## To do
Within the records that follow, find every line containing the string "structures". Copy those lines.
--- Records to use Enclosed Below ---
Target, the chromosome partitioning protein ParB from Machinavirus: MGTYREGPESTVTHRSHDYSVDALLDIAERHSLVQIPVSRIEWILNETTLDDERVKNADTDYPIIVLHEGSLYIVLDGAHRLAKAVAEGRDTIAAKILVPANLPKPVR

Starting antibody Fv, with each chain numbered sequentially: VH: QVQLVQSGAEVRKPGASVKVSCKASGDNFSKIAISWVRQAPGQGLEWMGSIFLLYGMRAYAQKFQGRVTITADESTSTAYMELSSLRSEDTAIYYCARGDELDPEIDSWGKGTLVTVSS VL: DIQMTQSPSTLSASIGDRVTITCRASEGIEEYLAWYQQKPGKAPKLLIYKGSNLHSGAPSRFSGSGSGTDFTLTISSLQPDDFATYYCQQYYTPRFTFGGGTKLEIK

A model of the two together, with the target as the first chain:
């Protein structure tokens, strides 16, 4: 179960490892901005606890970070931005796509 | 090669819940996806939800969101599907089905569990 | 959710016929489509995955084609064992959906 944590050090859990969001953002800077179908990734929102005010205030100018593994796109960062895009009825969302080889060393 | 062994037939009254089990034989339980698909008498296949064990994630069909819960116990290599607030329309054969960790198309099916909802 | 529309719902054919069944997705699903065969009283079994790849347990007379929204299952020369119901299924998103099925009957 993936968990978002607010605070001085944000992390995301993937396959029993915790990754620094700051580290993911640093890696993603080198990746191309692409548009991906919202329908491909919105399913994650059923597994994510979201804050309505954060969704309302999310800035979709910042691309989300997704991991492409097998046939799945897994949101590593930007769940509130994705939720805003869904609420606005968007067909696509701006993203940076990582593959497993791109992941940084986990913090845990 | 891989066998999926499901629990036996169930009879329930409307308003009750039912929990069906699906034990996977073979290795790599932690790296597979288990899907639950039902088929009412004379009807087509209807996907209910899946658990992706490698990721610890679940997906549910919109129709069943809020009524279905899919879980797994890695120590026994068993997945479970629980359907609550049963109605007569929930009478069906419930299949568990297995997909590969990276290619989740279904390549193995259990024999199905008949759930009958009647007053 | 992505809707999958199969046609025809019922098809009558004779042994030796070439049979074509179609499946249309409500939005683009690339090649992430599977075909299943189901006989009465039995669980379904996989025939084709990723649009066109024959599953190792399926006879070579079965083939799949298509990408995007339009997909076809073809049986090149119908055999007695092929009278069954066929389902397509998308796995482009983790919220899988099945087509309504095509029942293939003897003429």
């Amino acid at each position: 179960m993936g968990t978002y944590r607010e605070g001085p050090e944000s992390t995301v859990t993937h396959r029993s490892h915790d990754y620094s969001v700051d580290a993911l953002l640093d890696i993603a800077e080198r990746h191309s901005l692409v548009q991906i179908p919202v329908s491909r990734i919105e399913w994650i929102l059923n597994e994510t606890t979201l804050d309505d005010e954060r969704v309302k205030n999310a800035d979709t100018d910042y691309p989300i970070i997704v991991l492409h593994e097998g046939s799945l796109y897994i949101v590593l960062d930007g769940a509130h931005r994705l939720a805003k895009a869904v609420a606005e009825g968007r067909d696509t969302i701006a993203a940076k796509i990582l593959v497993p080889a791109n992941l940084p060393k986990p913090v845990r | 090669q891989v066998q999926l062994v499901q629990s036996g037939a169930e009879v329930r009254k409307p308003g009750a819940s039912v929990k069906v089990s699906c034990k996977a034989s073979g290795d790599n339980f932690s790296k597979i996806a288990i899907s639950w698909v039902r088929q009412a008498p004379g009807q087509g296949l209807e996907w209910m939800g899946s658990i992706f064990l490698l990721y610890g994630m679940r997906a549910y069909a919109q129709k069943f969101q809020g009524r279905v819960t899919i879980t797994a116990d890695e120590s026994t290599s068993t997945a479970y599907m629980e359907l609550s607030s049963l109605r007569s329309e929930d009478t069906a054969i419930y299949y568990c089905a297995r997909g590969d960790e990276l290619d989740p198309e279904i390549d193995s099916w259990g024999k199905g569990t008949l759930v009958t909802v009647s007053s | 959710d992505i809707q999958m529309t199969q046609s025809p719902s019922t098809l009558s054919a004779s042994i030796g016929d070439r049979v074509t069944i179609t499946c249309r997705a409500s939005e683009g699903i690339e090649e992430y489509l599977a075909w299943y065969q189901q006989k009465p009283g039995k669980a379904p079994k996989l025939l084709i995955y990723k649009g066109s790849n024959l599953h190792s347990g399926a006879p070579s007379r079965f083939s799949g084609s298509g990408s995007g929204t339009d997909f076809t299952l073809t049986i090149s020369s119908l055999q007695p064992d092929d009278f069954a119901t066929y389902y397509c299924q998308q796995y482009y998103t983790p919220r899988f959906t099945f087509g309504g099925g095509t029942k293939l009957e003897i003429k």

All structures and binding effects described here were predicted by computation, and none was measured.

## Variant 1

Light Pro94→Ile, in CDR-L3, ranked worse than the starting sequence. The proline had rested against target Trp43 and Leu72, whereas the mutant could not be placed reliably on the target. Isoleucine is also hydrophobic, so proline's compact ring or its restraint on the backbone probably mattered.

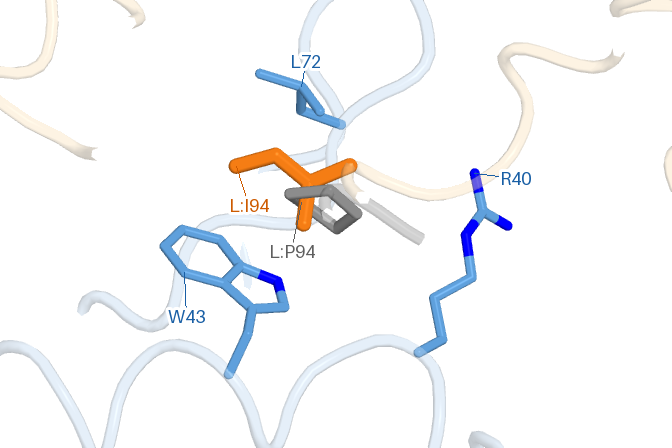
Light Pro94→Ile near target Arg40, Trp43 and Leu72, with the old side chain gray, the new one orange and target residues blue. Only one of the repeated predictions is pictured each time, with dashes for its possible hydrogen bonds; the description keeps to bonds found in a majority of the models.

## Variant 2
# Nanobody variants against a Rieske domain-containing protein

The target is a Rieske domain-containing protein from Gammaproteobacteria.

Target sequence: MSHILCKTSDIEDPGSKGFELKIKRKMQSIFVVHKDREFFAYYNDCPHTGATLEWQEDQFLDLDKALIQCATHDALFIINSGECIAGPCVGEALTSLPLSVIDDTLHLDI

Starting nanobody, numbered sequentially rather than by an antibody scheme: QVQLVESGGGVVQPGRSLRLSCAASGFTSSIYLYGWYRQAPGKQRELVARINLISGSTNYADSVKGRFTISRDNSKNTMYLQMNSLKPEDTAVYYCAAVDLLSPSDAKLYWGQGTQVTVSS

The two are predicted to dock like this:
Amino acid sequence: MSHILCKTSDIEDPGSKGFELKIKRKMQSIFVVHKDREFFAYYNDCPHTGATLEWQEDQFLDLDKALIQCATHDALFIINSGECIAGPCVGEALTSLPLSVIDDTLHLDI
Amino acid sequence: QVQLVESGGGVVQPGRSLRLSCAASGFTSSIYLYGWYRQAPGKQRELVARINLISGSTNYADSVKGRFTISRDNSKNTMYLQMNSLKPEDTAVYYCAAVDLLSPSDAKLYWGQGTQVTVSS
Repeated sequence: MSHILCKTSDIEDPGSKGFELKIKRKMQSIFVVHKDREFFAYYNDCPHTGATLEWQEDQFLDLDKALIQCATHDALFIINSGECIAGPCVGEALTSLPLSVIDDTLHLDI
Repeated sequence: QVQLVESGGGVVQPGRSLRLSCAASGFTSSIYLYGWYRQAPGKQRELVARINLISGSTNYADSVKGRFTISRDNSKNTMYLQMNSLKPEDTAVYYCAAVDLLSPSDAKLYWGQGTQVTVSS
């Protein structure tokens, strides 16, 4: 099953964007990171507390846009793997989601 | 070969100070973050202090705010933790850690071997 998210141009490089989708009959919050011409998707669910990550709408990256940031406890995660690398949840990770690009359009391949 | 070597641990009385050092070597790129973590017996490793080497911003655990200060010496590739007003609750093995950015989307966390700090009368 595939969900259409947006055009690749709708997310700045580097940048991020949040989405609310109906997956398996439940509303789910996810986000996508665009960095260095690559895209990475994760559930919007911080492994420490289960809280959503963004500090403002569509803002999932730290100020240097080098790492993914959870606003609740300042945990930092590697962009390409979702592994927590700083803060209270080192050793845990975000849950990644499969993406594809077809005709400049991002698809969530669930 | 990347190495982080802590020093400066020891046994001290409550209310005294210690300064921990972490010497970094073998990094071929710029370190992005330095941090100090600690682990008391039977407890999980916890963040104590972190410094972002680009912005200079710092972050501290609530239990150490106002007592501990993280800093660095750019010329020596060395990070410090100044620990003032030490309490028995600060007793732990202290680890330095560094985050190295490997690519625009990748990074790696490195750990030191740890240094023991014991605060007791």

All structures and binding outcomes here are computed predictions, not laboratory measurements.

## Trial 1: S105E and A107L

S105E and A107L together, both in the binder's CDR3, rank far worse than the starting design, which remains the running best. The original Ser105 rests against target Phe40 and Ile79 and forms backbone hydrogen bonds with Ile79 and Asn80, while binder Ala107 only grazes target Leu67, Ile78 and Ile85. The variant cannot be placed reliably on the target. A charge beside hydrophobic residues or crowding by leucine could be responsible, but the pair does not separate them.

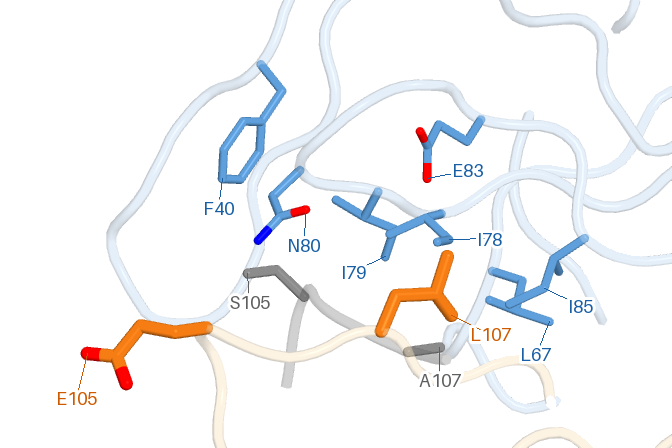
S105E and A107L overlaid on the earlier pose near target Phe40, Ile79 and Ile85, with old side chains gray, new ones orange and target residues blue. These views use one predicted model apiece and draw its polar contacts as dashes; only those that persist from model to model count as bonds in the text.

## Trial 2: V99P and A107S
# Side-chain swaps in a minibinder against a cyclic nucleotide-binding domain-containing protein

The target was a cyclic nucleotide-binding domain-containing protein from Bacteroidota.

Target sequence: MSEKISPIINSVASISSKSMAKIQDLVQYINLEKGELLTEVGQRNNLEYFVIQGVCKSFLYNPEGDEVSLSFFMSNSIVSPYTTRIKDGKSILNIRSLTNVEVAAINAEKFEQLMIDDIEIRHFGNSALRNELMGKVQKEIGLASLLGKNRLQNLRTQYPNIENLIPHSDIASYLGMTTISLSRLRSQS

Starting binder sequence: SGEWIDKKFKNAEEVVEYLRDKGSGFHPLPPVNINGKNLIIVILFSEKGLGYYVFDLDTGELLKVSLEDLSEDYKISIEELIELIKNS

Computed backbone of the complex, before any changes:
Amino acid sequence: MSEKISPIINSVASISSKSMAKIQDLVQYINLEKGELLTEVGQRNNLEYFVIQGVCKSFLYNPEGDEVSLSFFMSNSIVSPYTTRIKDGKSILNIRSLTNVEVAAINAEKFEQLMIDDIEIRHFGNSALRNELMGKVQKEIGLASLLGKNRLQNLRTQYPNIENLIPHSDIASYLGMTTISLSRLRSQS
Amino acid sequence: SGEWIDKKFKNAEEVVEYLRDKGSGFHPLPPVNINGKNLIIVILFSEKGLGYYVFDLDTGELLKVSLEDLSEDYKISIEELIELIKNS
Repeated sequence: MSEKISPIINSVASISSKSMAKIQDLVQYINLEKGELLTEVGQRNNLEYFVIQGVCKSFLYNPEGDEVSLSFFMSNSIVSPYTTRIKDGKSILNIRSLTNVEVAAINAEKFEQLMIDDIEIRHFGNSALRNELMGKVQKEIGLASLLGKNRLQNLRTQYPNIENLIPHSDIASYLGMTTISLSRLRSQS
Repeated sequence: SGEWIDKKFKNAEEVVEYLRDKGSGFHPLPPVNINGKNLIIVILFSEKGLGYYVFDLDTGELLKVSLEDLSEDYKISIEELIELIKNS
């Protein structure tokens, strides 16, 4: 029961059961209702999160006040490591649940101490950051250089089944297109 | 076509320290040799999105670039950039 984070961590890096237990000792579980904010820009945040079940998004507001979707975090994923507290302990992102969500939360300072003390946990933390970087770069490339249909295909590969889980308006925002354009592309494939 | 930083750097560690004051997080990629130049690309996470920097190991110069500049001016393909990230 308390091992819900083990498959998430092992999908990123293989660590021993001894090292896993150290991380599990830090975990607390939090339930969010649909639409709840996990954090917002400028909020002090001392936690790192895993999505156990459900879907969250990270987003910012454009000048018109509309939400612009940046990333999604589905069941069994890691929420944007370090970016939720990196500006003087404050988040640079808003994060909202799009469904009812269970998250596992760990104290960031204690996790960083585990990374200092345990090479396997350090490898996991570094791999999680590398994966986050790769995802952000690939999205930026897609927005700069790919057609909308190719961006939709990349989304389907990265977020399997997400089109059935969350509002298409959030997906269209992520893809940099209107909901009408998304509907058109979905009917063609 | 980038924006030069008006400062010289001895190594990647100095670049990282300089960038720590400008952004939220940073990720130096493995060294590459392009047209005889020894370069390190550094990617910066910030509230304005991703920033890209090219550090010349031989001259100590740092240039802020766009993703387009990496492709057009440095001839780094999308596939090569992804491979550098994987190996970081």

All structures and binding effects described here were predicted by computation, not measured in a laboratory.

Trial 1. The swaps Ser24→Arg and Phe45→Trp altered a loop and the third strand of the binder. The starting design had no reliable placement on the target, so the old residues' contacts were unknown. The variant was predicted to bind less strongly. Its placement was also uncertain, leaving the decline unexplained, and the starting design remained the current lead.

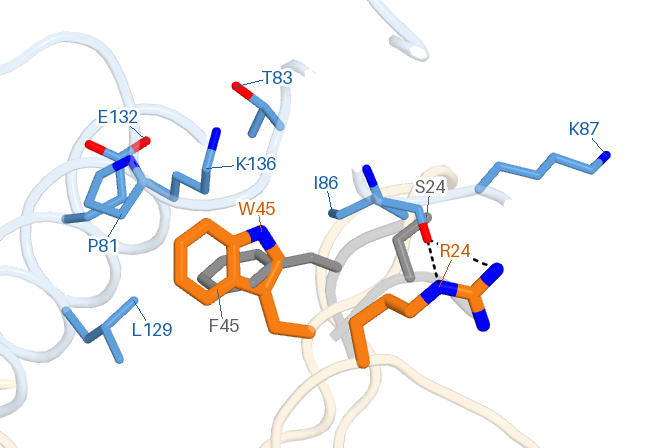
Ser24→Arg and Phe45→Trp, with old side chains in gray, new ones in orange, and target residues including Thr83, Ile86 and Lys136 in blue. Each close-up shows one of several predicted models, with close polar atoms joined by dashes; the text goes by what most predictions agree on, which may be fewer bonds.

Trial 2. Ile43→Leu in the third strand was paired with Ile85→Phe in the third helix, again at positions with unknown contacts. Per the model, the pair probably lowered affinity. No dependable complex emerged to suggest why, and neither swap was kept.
--- End of Enclosed Records to use ---
## Completed task
All structures and binding effects described here were predicted by computation, and none was measured.
All structures and binding outcomes here are computed predictions, not laboratory measurements.
All structures and binding effects described here were predicted by computation, not measured in a laboratory.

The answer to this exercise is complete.